▶ [INFORMATION SUPPLIED]:

|---|

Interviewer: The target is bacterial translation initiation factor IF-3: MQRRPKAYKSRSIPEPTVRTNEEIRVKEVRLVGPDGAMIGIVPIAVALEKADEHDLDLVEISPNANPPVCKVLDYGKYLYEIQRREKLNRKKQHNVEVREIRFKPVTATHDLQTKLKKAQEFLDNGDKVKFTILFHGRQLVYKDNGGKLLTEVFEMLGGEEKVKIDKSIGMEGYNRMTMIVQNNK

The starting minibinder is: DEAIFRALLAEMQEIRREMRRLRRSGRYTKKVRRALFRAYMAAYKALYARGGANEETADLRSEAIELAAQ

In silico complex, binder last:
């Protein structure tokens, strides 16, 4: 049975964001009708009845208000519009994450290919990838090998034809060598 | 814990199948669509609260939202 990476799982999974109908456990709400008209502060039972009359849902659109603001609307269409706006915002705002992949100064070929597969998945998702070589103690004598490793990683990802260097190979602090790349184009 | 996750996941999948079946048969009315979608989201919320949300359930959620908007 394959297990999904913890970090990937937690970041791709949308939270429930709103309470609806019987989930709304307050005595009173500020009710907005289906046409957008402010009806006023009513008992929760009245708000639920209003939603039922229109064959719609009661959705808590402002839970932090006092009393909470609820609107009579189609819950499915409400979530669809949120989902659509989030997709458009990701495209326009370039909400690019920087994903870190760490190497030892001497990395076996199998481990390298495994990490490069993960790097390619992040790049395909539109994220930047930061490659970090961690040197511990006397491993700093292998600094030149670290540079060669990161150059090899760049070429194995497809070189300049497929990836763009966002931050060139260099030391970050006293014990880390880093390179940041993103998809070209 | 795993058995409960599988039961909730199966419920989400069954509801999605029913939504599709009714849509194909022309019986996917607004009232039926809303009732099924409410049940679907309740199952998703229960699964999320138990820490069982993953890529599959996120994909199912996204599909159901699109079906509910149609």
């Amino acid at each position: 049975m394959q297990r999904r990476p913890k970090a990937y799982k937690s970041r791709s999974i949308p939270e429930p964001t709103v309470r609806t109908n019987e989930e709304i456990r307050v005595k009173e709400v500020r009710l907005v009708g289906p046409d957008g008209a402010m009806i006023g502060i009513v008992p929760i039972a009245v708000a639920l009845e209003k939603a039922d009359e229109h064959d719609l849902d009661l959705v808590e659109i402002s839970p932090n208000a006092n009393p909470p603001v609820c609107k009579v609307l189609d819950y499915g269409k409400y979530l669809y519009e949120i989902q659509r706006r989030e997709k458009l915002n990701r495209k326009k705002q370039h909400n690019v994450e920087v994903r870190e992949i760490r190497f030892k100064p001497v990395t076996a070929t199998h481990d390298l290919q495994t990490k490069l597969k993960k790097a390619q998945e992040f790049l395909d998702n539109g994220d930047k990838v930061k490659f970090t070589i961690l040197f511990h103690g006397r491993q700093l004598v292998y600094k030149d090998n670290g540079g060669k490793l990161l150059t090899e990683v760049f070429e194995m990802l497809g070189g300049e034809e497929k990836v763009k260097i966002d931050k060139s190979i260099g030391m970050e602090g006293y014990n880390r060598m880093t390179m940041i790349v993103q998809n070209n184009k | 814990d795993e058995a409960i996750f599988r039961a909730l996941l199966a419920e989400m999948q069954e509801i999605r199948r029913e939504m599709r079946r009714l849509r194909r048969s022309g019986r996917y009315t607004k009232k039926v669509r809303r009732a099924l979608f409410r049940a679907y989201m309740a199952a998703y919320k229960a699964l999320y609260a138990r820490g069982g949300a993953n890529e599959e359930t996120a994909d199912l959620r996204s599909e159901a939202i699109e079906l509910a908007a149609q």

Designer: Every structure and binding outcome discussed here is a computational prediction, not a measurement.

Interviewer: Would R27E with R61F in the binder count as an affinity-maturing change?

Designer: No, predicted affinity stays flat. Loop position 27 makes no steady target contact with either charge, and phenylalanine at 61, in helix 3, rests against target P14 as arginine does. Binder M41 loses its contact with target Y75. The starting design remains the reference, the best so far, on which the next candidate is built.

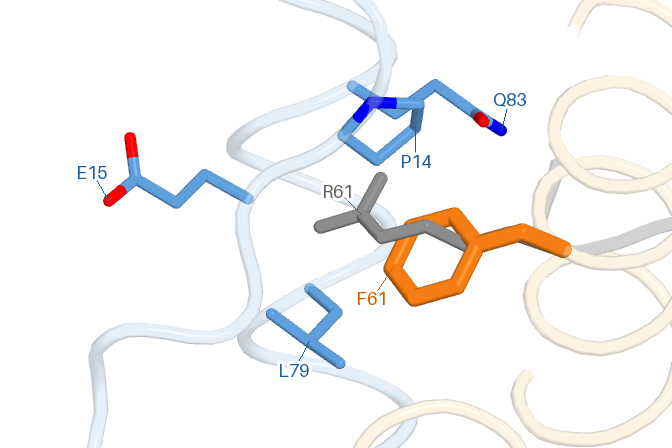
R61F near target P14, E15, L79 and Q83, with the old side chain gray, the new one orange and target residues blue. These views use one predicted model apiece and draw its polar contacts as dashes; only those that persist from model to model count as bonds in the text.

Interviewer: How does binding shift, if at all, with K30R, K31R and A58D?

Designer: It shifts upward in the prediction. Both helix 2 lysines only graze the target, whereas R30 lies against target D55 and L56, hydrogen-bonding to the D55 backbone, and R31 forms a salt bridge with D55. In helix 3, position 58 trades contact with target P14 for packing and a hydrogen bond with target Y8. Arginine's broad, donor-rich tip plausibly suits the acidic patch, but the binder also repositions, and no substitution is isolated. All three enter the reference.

|---|

▶ [TASK TO COMPLETE]:
Will you return exactly the lines above from the one with "The starting minibinder" down to the one with "In silico complex, binder", counting both as part of the range?

▶ [TASK ANSWER]:
The starting minibinder is: DEAIFRALLAEMQEIRREMRRLRRSGRYTKKVRRALFRAYMAAYKALYARGGANEETADLRSEAIELAAQ

In silico complex, binder last:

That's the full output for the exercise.